A video, released by Jerusalem-based Israeli rights group B’Tselem on Tuesday, shows three soldiers discussing the best way to shoot at the protesters. In the video the soldiers say the protesters are throwing rocks.
One of the soldiers then fires, before laughing and saying “the son of a bitch.”
It was the second video released in April showing Israeli soldiers celebrating after shooting unarmed Palestinian protesters.
The first, in early April, was footage of a shooting near the Gaza fence, where an Israeli sniper shoots and injures a Palestinian, while a voice is heard to say: "Wow, what a video!... YES! That son of the bitch."
Naftali Bennett, Israel's minister of education, told Hebrew news sites at that time: "Since when do we judge a soldier according to the elegance of his speech?
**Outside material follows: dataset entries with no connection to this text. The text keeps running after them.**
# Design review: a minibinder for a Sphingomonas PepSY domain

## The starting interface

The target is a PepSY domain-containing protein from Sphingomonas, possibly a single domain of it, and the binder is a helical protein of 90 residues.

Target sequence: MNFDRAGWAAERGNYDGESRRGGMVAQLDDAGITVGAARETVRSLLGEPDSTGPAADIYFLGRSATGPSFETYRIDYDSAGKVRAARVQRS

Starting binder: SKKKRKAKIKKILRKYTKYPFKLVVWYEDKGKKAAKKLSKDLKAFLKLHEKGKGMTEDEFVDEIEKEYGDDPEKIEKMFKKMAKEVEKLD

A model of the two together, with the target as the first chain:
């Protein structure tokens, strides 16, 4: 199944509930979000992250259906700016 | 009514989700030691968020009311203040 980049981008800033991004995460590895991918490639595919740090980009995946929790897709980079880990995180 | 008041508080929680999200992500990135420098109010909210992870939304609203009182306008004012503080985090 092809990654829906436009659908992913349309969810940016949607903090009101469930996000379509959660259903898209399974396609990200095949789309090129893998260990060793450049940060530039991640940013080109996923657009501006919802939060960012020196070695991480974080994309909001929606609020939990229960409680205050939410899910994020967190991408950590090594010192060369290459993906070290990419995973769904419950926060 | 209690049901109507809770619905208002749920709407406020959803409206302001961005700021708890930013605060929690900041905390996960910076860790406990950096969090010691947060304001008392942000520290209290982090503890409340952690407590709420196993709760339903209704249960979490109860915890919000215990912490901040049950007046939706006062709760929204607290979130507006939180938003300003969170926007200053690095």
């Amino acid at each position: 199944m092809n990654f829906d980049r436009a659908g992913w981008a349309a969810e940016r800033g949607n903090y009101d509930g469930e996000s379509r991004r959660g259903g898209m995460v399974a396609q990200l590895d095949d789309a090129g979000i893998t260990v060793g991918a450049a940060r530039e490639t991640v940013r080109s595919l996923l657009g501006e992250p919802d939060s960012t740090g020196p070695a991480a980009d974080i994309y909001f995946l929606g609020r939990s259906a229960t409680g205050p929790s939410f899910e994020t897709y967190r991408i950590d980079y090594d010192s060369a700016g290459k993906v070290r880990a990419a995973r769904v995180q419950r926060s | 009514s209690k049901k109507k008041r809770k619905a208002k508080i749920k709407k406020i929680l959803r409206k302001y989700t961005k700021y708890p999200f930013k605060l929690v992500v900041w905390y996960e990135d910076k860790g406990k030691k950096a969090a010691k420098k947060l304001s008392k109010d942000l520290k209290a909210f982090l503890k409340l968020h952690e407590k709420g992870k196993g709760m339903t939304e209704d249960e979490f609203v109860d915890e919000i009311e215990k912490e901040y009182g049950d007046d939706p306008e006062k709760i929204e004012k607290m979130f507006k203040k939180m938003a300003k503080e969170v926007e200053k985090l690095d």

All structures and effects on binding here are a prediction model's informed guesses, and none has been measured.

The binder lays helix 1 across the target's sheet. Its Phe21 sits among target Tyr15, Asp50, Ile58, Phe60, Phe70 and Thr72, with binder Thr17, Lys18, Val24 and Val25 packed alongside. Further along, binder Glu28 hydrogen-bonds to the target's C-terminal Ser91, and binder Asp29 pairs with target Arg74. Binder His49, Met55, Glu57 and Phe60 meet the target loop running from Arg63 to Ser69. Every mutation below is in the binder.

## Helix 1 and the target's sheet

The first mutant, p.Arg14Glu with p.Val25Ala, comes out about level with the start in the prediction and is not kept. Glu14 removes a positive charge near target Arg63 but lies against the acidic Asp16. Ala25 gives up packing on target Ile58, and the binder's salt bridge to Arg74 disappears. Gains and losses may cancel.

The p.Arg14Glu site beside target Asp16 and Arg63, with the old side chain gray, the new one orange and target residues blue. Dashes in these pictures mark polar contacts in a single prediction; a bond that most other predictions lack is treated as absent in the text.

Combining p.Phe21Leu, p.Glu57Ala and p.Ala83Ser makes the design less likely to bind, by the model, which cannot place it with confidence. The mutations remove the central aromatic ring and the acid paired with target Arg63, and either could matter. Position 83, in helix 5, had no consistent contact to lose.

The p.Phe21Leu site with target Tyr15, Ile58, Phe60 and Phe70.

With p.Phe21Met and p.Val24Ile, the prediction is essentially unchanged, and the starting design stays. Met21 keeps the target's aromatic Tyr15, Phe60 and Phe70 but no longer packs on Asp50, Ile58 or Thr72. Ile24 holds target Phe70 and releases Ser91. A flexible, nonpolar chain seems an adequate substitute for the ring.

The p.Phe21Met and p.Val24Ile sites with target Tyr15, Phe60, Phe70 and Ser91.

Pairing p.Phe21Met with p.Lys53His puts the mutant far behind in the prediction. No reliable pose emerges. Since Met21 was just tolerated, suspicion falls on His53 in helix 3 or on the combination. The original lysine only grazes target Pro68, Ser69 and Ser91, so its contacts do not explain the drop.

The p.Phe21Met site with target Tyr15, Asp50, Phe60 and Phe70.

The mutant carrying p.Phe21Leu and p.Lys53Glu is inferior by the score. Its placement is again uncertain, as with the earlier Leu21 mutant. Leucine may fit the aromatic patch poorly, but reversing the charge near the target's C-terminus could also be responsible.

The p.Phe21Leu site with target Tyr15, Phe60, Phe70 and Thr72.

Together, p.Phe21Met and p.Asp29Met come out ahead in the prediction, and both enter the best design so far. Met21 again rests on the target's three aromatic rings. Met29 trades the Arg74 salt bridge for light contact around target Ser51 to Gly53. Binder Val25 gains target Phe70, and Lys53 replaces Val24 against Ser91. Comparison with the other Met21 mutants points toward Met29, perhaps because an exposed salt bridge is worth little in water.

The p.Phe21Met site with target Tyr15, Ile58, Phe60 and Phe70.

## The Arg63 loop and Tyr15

I prefer a cheerful soldier from a grieving father."
According to Press TV, Hanan Ashrawi, a senior Palestinian Authority official, said the video showed what Palestinians have long alleged regarding soldiers' actions at the Gaza fence, "but nobody has been listening."
"We have been complaining about this, but unfortunately nobody believes it unless an Israeli source documents it," Ashrawi told AFP.
"The issue of sniper fire is not something new at all, but it is time for the world to see and to believe what we have been saying all along."